YOUR OBJECTIVE — From the first line of the data below, repeat each line exactly until you reach the line with "16, 4: 993971930890928001809002909708990639"; include that line too.

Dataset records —
================

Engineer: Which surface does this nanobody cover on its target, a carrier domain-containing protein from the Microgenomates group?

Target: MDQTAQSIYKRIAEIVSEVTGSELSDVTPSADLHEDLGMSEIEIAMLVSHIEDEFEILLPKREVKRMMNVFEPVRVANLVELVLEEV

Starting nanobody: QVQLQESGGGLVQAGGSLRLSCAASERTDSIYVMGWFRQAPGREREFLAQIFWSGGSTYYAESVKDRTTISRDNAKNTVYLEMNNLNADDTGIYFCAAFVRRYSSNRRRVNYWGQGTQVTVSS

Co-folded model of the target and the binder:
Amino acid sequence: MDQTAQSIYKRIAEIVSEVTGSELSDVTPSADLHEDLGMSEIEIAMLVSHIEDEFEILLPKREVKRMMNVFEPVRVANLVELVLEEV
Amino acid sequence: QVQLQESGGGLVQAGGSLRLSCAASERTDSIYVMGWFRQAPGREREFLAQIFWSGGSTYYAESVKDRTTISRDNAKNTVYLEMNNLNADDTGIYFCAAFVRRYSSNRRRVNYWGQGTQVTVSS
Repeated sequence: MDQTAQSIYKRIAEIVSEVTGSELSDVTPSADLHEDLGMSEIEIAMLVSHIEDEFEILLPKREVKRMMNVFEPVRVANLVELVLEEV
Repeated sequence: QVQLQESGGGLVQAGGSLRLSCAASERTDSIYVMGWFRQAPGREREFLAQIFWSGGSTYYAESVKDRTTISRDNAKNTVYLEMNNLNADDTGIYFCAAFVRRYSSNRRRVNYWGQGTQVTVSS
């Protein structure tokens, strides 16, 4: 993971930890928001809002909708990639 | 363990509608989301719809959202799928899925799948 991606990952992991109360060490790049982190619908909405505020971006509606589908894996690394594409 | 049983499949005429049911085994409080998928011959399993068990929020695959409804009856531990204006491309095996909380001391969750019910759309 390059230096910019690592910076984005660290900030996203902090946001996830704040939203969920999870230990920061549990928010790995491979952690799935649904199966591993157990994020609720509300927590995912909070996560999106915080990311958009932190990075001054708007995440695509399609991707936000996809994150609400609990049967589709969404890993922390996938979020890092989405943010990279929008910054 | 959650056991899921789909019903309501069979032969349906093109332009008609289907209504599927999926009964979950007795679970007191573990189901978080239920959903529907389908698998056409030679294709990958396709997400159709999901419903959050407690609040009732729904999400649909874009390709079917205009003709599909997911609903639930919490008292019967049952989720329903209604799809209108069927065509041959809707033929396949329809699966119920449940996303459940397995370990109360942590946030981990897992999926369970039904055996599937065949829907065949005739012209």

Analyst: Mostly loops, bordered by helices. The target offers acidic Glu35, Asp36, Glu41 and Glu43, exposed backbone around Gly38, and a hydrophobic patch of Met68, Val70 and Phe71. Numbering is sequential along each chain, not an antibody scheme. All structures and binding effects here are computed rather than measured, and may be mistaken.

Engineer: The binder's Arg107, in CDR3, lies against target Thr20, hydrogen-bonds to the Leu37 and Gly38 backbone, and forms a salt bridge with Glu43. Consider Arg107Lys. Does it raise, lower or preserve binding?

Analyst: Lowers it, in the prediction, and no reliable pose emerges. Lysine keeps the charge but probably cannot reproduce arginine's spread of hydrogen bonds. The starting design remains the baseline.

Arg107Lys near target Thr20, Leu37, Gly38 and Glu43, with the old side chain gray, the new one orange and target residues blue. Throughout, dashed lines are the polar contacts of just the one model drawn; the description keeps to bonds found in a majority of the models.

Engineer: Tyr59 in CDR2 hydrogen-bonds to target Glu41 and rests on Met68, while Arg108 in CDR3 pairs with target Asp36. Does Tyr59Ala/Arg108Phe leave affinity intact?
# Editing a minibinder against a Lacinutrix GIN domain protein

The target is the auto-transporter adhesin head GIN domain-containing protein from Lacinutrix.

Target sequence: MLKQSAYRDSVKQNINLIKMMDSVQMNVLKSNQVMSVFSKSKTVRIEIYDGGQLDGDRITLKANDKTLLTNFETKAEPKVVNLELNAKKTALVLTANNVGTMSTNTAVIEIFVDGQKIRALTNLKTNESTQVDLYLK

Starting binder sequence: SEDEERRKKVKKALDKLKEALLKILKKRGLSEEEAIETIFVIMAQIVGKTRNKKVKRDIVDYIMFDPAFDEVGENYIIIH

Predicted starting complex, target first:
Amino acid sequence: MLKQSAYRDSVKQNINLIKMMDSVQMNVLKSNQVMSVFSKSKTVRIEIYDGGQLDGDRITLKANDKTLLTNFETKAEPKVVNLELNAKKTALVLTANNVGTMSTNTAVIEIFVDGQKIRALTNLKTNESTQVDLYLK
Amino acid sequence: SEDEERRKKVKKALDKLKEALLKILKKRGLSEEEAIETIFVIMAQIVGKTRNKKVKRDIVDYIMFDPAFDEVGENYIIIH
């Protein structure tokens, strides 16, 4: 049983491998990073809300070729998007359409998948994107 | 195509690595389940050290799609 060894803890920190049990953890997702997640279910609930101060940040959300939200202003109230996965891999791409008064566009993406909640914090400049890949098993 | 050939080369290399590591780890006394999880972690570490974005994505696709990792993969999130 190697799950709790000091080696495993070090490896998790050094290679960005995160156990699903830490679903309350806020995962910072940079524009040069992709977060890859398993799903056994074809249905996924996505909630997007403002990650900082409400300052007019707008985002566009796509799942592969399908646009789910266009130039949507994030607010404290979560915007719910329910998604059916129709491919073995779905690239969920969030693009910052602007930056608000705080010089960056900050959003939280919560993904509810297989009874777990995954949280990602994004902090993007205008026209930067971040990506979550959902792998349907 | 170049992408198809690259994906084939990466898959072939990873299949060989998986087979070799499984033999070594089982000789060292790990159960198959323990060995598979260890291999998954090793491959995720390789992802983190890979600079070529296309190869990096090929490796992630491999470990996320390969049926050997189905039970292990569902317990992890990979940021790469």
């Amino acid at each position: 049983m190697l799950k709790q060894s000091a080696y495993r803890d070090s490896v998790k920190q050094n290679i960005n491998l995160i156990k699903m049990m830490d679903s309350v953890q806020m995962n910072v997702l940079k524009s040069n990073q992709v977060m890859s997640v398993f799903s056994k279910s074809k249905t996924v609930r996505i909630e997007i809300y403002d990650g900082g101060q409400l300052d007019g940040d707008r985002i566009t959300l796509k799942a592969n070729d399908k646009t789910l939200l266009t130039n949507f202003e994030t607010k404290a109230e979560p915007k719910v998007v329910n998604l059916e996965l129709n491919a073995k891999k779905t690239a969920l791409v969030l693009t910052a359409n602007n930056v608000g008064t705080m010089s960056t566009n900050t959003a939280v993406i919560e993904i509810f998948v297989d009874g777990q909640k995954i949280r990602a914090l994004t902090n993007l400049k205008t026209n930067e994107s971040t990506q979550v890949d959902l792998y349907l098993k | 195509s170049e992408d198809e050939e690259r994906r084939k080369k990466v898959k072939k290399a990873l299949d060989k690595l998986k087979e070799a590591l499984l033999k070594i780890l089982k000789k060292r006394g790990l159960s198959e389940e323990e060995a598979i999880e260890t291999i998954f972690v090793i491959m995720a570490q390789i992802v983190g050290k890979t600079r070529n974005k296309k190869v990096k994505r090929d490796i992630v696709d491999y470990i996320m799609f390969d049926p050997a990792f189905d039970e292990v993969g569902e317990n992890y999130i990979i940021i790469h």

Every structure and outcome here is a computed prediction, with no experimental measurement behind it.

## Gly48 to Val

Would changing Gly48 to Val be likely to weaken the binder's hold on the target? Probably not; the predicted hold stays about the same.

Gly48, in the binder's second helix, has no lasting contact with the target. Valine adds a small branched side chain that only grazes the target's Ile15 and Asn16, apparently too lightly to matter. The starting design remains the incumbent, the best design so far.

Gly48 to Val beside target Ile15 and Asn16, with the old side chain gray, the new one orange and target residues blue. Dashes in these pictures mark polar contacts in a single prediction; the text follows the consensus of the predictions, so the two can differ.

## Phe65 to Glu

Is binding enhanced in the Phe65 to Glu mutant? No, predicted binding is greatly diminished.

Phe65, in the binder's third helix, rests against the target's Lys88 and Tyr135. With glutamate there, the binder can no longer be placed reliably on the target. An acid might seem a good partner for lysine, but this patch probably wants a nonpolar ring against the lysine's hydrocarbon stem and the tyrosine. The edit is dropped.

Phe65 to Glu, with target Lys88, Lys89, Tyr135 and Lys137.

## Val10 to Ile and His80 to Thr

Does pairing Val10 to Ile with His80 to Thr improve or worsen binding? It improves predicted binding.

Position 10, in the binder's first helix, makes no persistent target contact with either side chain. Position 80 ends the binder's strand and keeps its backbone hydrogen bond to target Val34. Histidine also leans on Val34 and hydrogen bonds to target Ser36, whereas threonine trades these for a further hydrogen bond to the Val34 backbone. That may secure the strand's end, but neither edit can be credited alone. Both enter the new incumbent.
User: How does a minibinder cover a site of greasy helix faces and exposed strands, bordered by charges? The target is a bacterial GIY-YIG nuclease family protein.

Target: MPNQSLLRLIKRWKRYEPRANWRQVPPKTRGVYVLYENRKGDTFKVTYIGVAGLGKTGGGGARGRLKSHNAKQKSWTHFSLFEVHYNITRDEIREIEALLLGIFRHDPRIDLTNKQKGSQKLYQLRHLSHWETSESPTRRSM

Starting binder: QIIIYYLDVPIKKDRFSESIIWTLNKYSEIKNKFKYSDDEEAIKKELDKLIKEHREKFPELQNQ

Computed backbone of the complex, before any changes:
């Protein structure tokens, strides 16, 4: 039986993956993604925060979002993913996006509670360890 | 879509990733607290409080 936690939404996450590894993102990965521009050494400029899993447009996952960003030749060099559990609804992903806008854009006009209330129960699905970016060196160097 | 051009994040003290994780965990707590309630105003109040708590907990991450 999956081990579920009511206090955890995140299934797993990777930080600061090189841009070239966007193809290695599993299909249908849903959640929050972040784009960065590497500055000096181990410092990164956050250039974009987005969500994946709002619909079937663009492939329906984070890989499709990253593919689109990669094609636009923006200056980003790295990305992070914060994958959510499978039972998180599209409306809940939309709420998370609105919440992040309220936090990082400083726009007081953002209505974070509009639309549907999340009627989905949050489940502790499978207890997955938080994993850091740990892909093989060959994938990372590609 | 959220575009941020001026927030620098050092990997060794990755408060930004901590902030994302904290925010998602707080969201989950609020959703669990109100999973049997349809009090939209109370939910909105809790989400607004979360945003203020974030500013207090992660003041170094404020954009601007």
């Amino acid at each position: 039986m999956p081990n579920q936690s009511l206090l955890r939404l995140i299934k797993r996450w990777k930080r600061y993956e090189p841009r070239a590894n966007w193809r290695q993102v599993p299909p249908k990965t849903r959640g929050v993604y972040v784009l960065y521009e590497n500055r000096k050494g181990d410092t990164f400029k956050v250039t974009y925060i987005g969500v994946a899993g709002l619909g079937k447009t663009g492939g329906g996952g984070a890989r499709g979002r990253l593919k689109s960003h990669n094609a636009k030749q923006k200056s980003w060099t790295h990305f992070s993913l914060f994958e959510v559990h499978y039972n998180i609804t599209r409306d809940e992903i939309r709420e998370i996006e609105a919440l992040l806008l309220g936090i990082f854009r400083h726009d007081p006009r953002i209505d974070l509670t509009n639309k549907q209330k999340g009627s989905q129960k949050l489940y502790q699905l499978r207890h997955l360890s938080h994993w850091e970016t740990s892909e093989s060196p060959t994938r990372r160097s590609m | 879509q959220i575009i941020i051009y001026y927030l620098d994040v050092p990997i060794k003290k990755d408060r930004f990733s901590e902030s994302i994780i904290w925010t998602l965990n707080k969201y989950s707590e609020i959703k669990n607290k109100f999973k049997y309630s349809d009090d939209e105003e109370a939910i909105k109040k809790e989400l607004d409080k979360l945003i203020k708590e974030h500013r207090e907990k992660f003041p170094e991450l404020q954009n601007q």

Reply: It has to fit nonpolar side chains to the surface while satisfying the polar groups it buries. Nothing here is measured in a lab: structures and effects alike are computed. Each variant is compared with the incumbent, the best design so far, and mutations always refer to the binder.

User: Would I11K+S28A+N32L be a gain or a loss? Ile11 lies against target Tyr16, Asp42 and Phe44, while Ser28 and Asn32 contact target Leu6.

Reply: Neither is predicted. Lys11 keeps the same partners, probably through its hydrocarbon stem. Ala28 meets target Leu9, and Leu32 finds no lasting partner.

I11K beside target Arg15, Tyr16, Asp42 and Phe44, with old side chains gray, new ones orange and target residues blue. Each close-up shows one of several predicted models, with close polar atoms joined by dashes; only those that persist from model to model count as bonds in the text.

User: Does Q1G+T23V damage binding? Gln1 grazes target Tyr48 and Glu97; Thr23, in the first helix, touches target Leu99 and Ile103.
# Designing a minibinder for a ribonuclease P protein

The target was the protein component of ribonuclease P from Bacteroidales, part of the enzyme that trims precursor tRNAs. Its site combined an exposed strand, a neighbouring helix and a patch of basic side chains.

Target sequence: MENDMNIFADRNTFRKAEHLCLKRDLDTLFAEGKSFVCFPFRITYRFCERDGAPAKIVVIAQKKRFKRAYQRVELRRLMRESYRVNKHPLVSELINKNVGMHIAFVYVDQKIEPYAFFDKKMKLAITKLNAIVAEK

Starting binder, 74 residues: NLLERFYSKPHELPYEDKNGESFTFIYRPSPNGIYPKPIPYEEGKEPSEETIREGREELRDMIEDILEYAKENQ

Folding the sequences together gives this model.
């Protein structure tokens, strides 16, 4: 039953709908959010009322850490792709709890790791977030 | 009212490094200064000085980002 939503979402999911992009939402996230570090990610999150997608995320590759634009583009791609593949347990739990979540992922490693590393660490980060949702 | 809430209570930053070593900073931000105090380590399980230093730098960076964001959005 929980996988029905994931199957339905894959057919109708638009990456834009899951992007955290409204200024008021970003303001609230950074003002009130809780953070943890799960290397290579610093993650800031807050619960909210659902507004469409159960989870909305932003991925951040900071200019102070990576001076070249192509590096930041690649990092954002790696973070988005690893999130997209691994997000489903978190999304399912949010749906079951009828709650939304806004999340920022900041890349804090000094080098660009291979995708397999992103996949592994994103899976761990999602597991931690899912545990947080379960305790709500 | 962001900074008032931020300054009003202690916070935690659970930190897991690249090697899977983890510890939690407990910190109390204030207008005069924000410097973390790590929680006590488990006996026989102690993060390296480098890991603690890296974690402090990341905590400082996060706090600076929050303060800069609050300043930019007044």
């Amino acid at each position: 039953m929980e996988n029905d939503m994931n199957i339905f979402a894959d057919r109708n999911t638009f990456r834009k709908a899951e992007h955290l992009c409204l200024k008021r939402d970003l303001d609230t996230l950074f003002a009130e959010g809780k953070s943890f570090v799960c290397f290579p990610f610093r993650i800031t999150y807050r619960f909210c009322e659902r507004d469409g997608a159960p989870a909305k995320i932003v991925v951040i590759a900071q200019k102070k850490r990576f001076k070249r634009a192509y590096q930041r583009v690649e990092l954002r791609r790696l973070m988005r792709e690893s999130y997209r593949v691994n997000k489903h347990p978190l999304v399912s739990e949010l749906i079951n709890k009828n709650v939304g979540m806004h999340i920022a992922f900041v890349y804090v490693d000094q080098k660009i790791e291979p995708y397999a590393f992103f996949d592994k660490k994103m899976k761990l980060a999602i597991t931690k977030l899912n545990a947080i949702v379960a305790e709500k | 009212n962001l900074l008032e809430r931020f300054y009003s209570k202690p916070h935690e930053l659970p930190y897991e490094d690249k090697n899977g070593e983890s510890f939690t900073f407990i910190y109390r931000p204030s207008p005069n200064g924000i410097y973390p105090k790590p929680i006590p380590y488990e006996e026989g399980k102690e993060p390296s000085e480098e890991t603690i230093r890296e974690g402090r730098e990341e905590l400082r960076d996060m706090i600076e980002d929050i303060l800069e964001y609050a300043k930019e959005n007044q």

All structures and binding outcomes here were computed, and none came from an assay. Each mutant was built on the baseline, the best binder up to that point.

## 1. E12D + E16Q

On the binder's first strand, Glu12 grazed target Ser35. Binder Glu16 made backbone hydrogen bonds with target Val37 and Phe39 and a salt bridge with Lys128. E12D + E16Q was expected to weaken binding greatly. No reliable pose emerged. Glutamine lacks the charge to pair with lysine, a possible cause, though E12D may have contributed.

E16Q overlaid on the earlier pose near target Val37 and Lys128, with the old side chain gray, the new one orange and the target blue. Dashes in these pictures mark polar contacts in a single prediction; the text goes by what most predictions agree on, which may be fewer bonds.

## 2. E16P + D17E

================

FINISHED TASK —
Engineer: Which surface does this nanobody cover on its target, a carrier domain-containing protein from the Microgenomates group?

Target: MDQTAQSIYKRIAEIVSEVTGSELSDVTPSADLHEDLGMSEIEIAMLVSHIEDEFEILLPKREVKRMMNVFEPVRVANLVELVLEEV

Starting nanobody: QVQLQESGGGLVQAGGSLRLSCAASERTDSIYVMGWFRQAPGREREFLAQIFWSGGSTYYAESVKDRTTISRDNAKNTVYLEMNNLNADDTGIYFCAAFVRRYSSNRRRVNYWGQGTQVTVSS

Co-folded model of the target and the binder:
Amino acid sequence: MDQTAQSIYKRIAEIVSEVTGSELSDVTPSADLHEDLGMSEIEIAMLVSHIEDEFEILLPKREVKRMMNVFEPVRVANLVELVLEEV
Amino acid sequence: QVQLQESGGGLVQAGGSLRLSCAASERTDSIYVMGWFRQAPGREREFLAQIFWSGGSTYYAESVKDRTTISRDNAKNTVYLEMNNLNADDTGIYFCAAFVRRYSSNRRRVNYWGQGTQVTVSS
Repeated sequence: MDQTAQSIYKRIAEIVSEVTGSELSDVTPSADLHEDLGMSEIEIAMLVSHIEDEFEILLPKREVKRMMNVFEPVRVANLVELVLEEV
Repeated sequence: QVQLQESGGGLVQAGGSLRLSCAASERTDSIYVMGWFRQAPGREREFLAQIFWSGGSTYYAESVKDRTTISRDNAKNTVYLEMNNLNADDTGIYFCAAFVRRYSSNRRRVNYWGQGTQVTVSS
């Protein structure tokens, strides 16, 4: 993971930890928001809002909708990639 | 363990509608989301719809959202799928899925799948 991606990952992991109360060490790049982190619908909405505020971006509606589908894996690394594409 | 049983499949005429049911085994409080998928011959399993068990929020695959409804009856531990204006491309095996909380001391969750019910759309 390059230096910019690592910076984005660290900030996203902090946001996830704040939203969920999870230990920061549990928010790995491979952690799935649904199966591993157990994020609720509300927590995912909070996560999106915080990311958009932190990075001054708007995440695509399609991707936000996809994150609400609990049967589709969404890993922390996938979020890092989405943010990279929008910054 | 959650056991899921789909019903309501069979032969349906093109332009008609289907209504599927999926009964979950007795679970007191573990189901978080239920959903529907389908698998056409030679294709990958396709997400159709999901419903959050407690609040009732729904999400649909874009390709079917205009003709599909997911609903639930919490008292019967049952989720329903209604799809209108069927065509041959809707033929396949329809699966119920449940996303459940397995370990109360942590946030981990897992999926369970039904055996599937065949829907065949005739012209």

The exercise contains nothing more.